World's first sexually transmitted dengue case revealed in Madrid: Report
According to a report in El Pais, Madrid recorded one of the first cases of sexual transmission of dengue in the world at the Ramón y Cajal Hospital after having unprotected sex with another man during his recent trip to Cuba and the Caribbean.
According to a report in El Pais, Madrid recorded one of the first cases of sexual transmission of dengue in the world.
A man was diagnosed with dengue at the Ramón y Cajal Hospital after having unprotected sex with another man during his recent trip to Cuba and the Caribbean.
It was confirmed by the Carlos III Health Institute National Center for Microbiology that the virus was dengue and was sexually transmitted.
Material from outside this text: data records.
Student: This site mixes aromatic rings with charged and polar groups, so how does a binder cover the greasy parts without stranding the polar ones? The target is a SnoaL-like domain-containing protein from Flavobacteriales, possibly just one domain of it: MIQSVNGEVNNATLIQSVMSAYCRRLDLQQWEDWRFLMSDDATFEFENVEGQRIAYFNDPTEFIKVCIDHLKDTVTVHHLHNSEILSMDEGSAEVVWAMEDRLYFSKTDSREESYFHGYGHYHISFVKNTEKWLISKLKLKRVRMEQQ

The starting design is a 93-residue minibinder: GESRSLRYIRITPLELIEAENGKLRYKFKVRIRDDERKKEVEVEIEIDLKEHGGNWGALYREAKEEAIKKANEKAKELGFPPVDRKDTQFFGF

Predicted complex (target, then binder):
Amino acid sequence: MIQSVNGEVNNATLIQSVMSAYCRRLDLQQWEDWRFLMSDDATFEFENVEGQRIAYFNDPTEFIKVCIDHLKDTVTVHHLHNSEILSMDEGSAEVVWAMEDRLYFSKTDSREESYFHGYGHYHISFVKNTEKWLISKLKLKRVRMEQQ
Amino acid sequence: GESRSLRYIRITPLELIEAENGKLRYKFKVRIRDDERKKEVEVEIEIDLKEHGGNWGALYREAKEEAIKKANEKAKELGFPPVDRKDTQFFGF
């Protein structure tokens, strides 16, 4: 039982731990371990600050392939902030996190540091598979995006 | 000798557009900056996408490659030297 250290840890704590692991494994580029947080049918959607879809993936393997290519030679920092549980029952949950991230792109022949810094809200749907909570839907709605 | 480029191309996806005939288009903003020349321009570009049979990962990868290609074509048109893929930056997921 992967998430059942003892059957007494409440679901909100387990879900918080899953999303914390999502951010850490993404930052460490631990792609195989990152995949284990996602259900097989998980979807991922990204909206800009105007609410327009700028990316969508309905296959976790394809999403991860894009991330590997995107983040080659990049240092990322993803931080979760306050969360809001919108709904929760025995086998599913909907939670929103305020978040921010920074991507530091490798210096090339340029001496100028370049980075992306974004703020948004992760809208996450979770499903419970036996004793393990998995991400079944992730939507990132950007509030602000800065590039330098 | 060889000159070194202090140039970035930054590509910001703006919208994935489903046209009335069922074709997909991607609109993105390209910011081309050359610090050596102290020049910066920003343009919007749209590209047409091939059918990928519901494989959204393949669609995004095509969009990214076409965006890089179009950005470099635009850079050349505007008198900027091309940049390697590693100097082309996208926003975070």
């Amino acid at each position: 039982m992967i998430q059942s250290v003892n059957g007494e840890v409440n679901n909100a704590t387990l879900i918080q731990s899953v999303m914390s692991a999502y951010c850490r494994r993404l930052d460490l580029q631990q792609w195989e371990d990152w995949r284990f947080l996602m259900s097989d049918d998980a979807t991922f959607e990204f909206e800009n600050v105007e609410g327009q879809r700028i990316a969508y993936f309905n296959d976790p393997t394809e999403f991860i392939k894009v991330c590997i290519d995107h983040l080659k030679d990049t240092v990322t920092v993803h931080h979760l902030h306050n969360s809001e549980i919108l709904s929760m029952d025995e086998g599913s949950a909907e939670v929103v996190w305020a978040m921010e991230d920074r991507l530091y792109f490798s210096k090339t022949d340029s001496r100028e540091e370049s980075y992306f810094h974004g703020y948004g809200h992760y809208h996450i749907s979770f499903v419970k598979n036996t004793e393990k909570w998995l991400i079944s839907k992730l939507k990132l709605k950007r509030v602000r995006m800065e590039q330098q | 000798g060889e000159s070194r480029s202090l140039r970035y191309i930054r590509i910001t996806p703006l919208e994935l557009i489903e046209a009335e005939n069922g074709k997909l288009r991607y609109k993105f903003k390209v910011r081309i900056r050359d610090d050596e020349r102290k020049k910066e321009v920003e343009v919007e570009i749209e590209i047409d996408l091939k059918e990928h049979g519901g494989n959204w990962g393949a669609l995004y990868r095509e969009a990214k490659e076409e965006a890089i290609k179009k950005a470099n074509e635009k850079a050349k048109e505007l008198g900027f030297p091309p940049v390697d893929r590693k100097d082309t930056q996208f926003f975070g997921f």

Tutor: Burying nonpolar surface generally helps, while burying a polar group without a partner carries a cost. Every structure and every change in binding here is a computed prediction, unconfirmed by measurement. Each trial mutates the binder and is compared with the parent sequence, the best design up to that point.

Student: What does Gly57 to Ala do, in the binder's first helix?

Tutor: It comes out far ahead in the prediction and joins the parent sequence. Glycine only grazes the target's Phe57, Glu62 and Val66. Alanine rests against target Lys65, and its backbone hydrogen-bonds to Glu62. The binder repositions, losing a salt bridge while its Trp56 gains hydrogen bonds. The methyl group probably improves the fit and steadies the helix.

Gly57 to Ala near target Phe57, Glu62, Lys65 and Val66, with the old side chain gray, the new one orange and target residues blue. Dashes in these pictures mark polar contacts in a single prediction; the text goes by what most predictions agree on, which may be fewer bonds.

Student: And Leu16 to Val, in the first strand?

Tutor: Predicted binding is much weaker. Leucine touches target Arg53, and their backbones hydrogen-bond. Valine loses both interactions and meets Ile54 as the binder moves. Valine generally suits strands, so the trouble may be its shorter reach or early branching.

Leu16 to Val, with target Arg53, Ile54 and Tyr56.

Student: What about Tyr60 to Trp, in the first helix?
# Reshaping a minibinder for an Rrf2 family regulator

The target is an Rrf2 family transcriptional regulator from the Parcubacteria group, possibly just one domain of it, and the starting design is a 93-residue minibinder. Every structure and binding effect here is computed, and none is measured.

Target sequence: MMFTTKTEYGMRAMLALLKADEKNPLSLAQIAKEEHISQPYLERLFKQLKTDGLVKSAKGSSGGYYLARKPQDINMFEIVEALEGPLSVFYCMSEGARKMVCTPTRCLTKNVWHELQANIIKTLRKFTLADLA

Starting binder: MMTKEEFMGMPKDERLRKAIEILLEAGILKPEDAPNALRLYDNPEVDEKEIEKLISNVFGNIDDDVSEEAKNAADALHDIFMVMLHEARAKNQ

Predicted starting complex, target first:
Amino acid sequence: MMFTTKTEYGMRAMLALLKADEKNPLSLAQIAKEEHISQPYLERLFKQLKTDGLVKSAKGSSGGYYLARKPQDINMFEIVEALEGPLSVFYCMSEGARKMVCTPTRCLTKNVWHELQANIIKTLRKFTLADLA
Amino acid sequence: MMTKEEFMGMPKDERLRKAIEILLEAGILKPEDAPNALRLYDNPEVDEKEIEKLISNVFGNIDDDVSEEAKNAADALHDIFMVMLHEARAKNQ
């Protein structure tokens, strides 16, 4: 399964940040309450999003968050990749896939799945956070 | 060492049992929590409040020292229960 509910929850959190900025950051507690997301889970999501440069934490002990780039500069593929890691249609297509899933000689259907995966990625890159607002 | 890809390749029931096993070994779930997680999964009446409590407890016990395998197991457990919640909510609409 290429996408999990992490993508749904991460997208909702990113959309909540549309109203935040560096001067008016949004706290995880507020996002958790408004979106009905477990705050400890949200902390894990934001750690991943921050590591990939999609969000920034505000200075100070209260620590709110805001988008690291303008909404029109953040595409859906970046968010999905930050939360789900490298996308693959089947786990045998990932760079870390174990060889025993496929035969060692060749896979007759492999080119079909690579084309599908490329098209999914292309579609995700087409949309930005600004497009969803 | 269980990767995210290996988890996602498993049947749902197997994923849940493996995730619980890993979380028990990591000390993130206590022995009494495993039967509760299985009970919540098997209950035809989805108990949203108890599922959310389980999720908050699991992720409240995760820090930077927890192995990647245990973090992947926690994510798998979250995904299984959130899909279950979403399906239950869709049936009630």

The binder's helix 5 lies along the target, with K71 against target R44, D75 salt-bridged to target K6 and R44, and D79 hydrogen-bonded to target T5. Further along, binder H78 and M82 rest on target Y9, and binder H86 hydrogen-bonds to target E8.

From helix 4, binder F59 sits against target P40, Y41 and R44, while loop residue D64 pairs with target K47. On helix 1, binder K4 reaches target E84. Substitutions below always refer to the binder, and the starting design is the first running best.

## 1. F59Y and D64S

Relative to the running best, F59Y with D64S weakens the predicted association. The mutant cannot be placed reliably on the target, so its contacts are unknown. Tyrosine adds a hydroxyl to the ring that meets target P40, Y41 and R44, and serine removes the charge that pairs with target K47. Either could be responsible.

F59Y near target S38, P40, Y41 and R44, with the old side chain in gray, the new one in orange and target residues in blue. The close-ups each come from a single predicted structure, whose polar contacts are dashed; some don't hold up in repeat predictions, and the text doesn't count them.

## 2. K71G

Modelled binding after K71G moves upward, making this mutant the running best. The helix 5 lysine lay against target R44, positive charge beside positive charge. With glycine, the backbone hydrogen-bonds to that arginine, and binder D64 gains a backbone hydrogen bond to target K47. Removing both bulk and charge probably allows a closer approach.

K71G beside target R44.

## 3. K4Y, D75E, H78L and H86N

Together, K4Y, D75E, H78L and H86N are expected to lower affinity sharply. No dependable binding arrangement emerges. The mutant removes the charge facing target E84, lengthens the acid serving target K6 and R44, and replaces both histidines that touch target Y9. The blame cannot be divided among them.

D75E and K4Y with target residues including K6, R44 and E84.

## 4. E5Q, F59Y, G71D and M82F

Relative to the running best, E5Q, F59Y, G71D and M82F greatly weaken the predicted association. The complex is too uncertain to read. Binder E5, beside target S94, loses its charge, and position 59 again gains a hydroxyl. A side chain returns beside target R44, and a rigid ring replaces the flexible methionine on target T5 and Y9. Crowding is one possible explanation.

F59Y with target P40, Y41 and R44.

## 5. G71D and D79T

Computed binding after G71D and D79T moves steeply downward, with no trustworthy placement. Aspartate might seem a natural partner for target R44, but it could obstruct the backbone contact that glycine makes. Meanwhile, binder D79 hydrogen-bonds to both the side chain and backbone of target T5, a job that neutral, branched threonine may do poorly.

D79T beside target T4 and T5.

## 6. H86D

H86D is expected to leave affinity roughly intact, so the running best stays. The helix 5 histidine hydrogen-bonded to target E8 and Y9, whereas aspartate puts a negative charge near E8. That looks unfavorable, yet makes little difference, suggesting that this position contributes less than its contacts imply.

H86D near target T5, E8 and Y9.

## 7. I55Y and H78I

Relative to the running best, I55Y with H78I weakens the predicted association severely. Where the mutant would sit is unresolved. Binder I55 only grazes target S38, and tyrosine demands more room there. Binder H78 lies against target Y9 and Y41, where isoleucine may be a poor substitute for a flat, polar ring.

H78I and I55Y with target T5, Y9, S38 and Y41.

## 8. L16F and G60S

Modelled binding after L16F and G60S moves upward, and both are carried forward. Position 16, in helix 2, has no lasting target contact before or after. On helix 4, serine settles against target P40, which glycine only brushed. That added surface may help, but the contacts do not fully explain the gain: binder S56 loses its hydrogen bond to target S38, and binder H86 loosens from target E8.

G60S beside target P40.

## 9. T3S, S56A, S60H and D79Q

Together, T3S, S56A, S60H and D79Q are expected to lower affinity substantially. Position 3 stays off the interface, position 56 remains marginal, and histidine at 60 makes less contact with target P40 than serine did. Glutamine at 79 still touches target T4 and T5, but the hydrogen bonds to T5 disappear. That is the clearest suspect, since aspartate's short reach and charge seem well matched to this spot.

This is the first sexually confirmed injections in the world as the earlier case was in South Korea in the scientific literature.
“The patient arrived with a high fever, cutaneous erythema and intense pain,” explained Santiago Moreno, head of the infectious diseases department at Ramón y Cajal as reported by Outbreak News Today.
The confirmed diagnosis has raised questions about the origination of the infection which is wildly spread by the tiger mosquito – Aedes albopictus – which is found only near the Mediterranean coast in Spain which the patient hadn’t visited recently.
Dengue is usually diagnosed within four to ten days.
According to a spokesman from the General Directorate of Public Health of the Community of Madrid who took part in the investigation by carrying out entomological inspections which ruled out the presence of tiger mosquito in the residence and in other community places in Madrid visited by the patient.
Epidemiologist Susana Jiménez and biologist Andrés Irisio conducted genetic tests which revealed that “the virus strain found in the samples taken from the two patients is identical and coincides with the one currently circulating in Cuba,” as told to Outbreak News Today.